Plainly, my decision to keep heading for the summit before picking up my third oxygen bottle was reckless, irresponsible, and incredibly stupid. I needlessly endangered not only myself, but other people on the mountain, too. Tracy is right about this.
I also need to acknowledge another one of the genuine errors Tracy identified in my book. He found it in the final sentence excerpted above, in which I wrote “But now it was already after 1:00….” At the 6:26 mark in his video, Tracy says:
In Krakauer’s book he claims to have climbed from the bottom of the Hillary Step to the summit in less than 12 minutes…. So either Krakauer climbed that section four times faster than some of the best climbers in the world or he is inventing his climb to push his narrative.
I’m grateful to Tracy for pointing out this error. Clearly, I could not have ascended the from the base of the Hillary Step to the summit in twelve minutes. But he is mistaken when he suggests that I ever claimed to have done so in my book or anywhere else to advance a narrative. The confusion was the result of an inadvertent typo.

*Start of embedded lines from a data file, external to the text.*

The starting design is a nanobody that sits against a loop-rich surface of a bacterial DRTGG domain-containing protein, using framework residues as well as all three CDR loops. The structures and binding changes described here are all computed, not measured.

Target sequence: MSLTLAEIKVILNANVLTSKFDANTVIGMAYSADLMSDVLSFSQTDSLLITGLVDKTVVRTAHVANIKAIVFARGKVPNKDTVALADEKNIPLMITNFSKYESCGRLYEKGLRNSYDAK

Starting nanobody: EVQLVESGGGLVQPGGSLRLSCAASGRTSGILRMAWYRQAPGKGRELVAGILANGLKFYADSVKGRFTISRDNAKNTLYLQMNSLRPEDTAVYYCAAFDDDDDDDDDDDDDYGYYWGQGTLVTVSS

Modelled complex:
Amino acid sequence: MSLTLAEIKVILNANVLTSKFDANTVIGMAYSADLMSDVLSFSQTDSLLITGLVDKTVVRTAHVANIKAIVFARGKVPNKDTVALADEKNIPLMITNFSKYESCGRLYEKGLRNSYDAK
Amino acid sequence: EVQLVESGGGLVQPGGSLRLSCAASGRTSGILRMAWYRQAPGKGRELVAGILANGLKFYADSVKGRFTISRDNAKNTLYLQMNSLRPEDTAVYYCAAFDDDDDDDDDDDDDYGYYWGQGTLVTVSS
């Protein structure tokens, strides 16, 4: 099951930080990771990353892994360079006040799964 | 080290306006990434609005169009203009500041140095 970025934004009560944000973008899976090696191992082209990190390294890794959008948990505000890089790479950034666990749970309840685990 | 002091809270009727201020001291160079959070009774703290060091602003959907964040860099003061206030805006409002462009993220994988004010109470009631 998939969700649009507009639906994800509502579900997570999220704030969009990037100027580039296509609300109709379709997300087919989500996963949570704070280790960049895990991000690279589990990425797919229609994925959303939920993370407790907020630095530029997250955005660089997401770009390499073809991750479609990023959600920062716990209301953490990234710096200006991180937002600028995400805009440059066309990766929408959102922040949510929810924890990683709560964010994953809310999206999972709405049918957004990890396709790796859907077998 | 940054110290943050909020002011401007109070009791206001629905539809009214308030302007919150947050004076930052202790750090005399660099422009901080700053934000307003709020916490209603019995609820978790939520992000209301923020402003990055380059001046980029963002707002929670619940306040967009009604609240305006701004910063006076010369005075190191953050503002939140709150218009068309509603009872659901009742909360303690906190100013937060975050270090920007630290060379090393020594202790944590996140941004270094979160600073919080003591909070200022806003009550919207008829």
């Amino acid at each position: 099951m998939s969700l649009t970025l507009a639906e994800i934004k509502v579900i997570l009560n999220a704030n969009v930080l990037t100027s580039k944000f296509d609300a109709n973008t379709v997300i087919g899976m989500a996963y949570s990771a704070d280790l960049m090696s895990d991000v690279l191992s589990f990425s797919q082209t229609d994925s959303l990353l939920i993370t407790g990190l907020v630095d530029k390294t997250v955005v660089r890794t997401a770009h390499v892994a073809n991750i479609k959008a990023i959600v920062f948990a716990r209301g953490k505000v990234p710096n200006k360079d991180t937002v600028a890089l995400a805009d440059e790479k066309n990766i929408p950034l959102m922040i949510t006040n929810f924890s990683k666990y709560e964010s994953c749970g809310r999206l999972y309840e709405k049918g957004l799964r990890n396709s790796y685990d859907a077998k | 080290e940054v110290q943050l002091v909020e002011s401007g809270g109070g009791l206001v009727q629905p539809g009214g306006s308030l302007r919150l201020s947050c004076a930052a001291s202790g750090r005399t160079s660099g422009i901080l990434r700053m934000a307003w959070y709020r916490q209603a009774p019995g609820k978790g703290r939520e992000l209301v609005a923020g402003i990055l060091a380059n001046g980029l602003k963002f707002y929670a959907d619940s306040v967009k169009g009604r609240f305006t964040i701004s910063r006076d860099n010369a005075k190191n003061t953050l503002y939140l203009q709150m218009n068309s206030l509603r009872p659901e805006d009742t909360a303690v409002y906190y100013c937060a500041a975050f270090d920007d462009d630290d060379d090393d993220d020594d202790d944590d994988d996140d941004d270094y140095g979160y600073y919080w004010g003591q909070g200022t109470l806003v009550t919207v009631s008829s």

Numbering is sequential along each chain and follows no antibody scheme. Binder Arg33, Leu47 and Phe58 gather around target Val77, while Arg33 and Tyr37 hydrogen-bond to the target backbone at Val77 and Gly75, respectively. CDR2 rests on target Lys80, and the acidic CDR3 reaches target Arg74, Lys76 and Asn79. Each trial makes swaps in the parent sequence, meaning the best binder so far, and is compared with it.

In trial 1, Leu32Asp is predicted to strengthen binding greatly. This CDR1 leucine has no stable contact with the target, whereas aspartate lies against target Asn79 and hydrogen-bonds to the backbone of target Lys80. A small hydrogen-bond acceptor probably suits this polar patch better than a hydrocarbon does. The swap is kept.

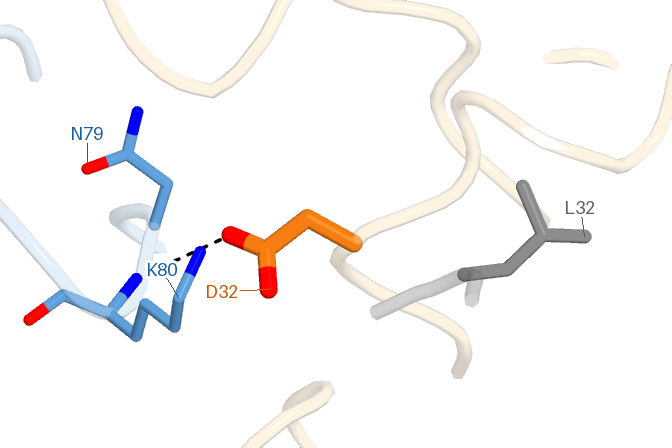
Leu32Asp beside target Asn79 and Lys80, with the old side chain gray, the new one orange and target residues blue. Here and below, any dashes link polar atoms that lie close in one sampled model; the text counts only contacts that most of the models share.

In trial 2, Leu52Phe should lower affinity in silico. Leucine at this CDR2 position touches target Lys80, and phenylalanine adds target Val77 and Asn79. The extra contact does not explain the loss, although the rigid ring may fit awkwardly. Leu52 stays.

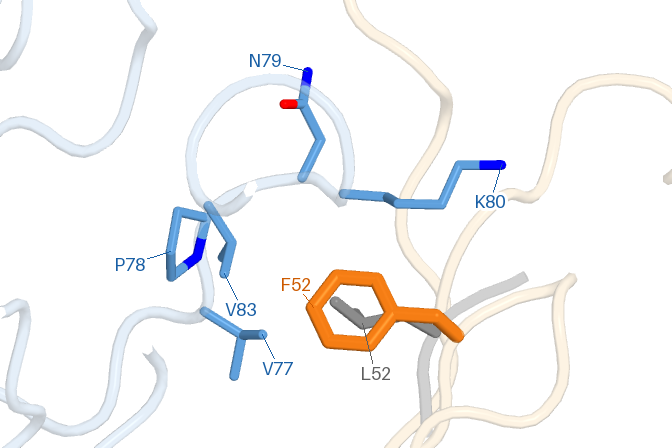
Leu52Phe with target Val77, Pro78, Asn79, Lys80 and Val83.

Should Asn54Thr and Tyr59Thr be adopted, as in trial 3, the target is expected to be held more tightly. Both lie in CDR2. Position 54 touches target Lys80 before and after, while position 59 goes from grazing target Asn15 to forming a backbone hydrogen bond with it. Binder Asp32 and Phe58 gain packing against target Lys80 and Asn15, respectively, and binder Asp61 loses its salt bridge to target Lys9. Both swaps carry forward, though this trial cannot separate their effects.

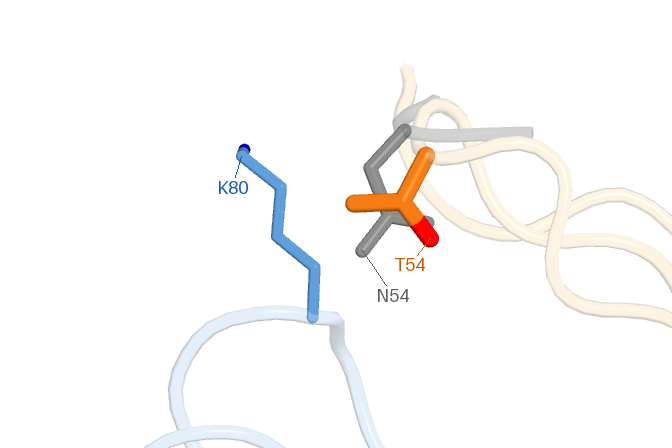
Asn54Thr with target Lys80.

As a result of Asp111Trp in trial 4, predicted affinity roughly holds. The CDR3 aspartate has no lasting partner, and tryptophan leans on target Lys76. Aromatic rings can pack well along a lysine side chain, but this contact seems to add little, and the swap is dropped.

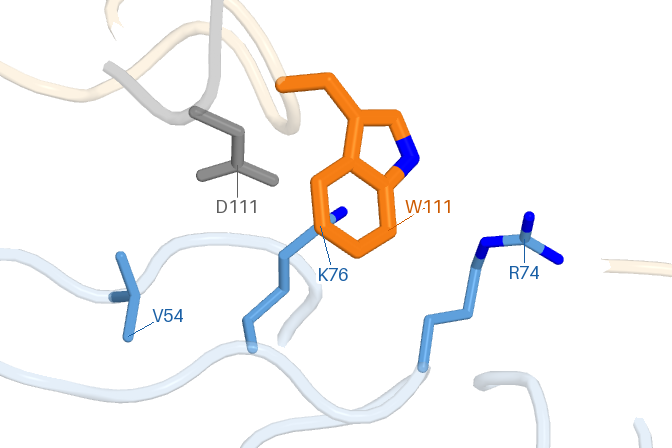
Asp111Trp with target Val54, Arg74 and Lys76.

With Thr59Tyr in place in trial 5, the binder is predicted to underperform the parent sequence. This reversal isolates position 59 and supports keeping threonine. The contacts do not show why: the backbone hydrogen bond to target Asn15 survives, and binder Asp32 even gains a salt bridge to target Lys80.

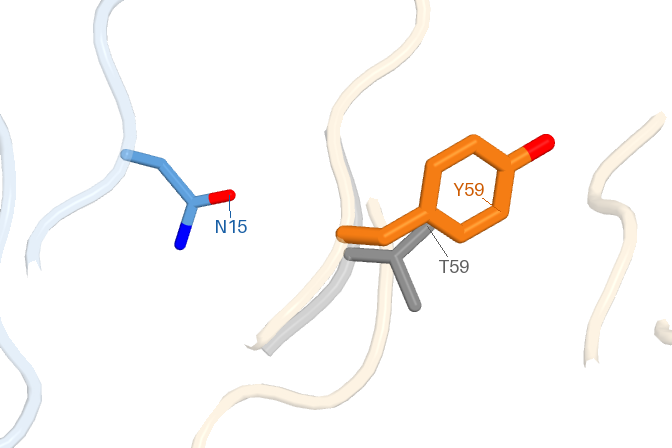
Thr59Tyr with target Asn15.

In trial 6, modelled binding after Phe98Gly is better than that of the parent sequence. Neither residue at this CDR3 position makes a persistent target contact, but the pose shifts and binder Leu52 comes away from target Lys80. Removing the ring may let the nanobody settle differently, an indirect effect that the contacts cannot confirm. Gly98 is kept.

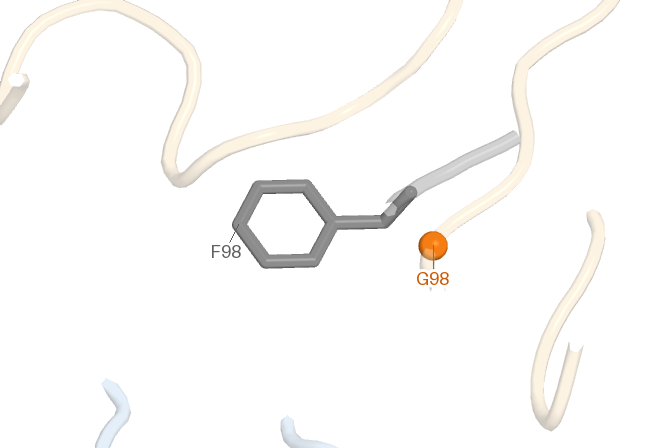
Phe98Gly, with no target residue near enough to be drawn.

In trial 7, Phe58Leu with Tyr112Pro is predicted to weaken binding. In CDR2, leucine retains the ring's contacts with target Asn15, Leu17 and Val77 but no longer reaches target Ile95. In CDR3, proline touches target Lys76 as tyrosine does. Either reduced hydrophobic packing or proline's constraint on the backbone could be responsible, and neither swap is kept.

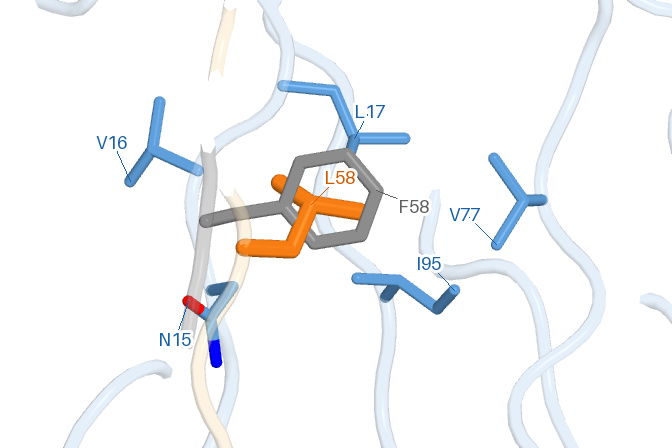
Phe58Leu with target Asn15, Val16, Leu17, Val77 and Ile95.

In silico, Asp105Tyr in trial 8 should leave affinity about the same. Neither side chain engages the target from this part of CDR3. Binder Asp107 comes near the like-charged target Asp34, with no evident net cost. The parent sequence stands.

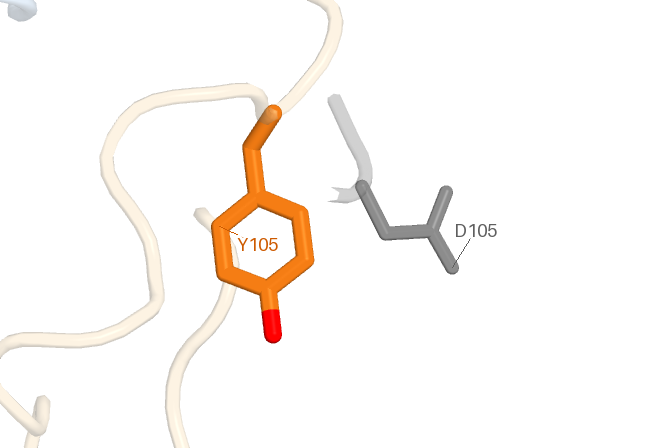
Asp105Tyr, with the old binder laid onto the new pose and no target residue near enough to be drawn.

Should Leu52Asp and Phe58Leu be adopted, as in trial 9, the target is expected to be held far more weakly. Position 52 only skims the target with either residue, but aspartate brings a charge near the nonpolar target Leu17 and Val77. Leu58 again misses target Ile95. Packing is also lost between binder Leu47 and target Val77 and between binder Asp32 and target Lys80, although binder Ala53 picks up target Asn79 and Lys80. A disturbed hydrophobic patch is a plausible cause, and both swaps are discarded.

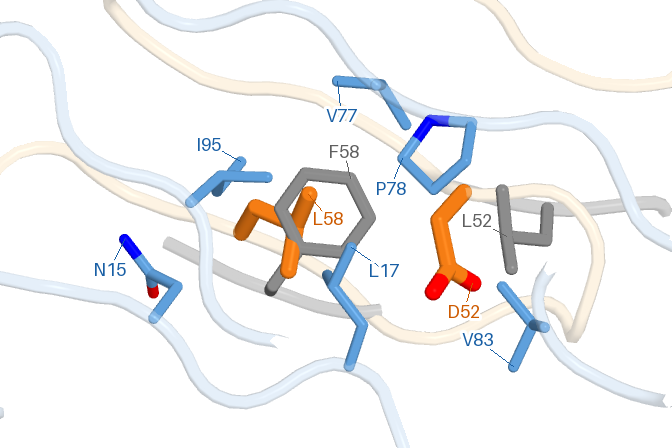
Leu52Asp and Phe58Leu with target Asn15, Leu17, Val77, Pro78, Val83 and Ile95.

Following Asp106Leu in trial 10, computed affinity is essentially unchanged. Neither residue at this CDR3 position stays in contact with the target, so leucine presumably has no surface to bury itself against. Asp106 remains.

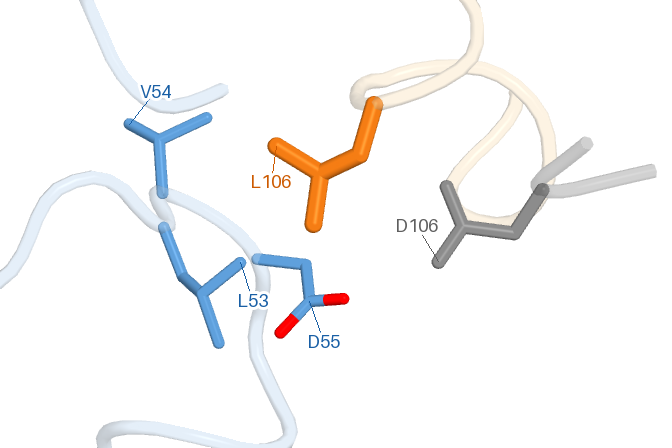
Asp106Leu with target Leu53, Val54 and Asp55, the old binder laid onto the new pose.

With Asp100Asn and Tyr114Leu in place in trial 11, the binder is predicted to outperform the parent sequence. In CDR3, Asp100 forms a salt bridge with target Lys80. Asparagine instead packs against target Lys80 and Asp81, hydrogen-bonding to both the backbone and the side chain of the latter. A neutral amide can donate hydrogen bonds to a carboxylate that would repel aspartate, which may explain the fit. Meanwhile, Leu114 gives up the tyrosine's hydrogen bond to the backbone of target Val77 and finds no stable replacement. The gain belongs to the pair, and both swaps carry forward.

When I typed “1:00” in the sentence above as I was writing the manuscript for my book, I had meant to type “12:00,” which was the correct time, but I accidentally dropped the “2.” This typo resulted in the time being erroneously published as “1:00.” I have no excuse for not catching this embarrassing blunder until Tracy discovered it.
And while I’m acknowledging genuine errors Tracy has identified in Into Thin Air, here are three more:
· In Chapter Two I wrote, “In 1924 [George] Mallory was thirty-eight [years old when he died attempting to reach the summit of Everest]….” This is incorrect. Mallory was born on June 18, 1886, and probably died on June 8 or June 9, 1924. He therefore perished at least nine days before he reached the age of 38.
· In Chapter Thirteen I wrote, “The Montenegrins, who’d gotten even higher [than Göran Kropp, the Swedish Soloist who ascended to within 350 feet of the top on May 3], had installed some fixed line [on May 9], but in their inexperience they’d used all they had in the first 1,400 feet above the South Col, wasting it on relatively gentle slopes where it wasn’t really needed.” I should not have written this. It was presumptuous of me to speculate they’d “wasted” all of their fixed line by installing it well below the Southeast Ridge and Hillary Step. It’s likely they were still carrying enough rope to fix the Hillary Step when they turned around below it because of high wind. Furthermore, I was very grateful for the rope they’d fixed as I descended from the Balcony to the South Col into the rapidly intensifying storm on May 10, when I was exhausted and out of bottled oxygen.
· In Chapter Seventeen I wrote, “Both Ang Dorje and Lhakpa [Chhiri] were cold and wasted from climbing to the summit and back just the day before [when they headed up from the South Col on May 11 to attempt to rescue Rob Hall from the South Summit].” This is incorrect. Although Ang Dorje reached the top on May 10, Lhakpa Chhiri turned around at the South Summit.
I owe thanks to Michael Tracy for pointing out all of the errors above. I will correct them in the next edition of Into Thin Air.